You would only hear the 1 kHz tone during immunity testing. It's very unlikely that one would hear anything noticeable when the product is in normal use. Electret microphones almost always have capacitors included to give immunity at cellphone frequencies, for obvious reasons, and their small dimensions and shielding confer immunity at lower frequencies.  Passive headphones are most unlikely to demodulate RF signals.  Active headphones, (wireless, noise-cancelling) are rarely supplied as accessories with a product, so the product manufacturer need not take them into account.

It's easy to tell if the 1 kHz is coming from the product; just measure the output voltage at the headphone socket with a well-screened audio voltmeter, with and without the microphone muted.

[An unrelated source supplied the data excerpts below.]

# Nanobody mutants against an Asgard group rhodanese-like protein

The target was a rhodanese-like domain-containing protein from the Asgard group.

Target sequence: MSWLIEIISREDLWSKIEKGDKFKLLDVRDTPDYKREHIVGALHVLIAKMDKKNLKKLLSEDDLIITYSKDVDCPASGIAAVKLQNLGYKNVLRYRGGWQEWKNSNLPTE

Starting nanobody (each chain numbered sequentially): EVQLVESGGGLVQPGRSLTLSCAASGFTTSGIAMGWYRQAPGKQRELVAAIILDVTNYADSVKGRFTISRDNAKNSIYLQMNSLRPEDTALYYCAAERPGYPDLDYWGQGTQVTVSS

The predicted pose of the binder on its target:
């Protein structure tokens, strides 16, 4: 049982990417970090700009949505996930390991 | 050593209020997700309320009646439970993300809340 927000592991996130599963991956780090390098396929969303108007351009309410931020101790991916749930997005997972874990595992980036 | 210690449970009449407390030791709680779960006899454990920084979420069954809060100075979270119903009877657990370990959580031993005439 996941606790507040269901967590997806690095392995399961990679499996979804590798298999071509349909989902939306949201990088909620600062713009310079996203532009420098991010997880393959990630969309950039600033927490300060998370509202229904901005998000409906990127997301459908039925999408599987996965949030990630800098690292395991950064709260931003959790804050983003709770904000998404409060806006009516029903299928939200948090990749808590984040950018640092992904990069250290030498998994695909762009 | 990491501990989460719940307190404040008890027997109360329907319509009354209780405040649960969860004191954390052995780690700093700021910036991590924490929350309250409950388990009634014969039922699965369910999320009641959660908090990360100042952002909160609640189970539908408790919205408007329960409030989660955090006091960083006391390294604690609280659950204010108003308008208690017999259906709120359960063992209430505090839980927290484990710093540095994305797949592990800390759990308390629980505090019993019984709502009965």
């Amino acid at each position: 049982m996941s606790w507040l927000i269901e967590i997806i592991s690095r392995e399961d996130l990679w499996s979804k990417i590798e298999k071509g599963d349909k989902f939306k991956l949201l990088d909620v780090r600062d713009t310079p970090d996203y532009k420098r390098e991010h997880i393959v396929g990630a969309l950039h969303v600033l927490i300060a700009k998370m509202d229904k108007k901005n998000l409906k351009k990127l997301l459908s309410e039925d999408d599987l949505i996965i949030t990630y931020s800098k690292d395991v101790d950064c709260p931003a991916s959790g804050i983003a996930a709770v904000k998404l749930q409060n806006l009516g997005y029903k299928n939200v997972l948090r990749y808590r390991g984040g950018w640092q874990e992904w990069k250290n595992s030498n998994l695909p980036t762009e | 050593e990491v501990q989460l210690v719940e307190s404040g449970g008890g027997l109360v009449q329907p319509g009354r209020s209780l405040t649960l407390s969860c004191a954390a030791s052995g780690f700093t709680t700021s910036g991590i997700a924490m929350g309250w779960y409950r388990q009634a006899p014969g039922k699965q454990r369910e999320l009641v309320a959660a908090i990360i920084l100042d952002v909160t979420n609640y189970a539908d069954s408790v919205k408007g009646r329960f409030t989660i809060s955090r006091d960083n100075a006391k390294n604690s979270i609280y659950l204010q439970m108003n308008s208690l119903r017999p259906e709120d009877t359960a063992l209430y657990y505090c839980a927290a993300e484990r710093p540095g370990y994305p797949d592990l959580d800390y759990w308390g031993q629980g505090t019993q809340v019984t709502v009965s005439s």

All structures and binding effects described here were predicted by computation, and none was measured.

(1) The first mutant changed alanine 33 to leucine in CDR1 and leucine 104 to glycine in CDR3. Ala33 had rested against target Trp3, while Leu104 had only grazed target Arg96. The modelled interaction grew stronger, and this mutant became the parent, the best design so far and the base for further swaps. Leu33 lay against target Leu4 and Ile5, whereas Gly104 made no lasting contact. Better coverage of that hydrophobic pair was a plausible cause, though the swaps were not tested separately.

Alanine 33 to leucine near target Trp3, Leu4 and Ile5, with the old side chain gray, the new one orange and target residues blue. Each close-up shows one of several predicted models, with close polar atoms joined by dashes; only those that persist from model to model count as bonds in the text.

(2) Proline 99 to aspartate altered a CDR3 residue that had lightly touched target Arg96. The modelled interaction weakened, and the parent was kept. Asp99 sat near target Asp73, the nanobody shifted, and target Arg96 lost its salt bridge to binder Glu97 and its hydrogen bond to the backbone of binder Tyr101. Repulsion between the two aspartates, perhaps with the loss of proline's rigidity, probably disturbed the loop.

John Woodgate OOO-Own Opinions Only
J M Woodgate and Associates www.woodjohn.uk
Rayleigh, Essex UK

On 2018-09-05 07:00, Amund Westin wrote:

Wired headsets and microphones connected to a product, often acts as receiver for induced RF fields. That means you quite often hear the 1kHz modulation tone under the RF immunity tests. This is quite annoying for the user and above a certain level, not acceptable.

To avoid such phenomena is quite a big task to conduct. But have anyone of you any experience how to determine if the headsets / microphones or the connected final product is the source to this problem? 3rd. party headsets / microphones have of course different RF immunity performance, and after a lot of testing, you might be able to find headsets / microphones that are does not pick up fields and the hearing audio noise level is acceptable.

I assume that the final product may have great level of immunity, but as long the headsets / microphones has poor immunity level, you will have this audio problem anyway.

Has anyone been into this problem before?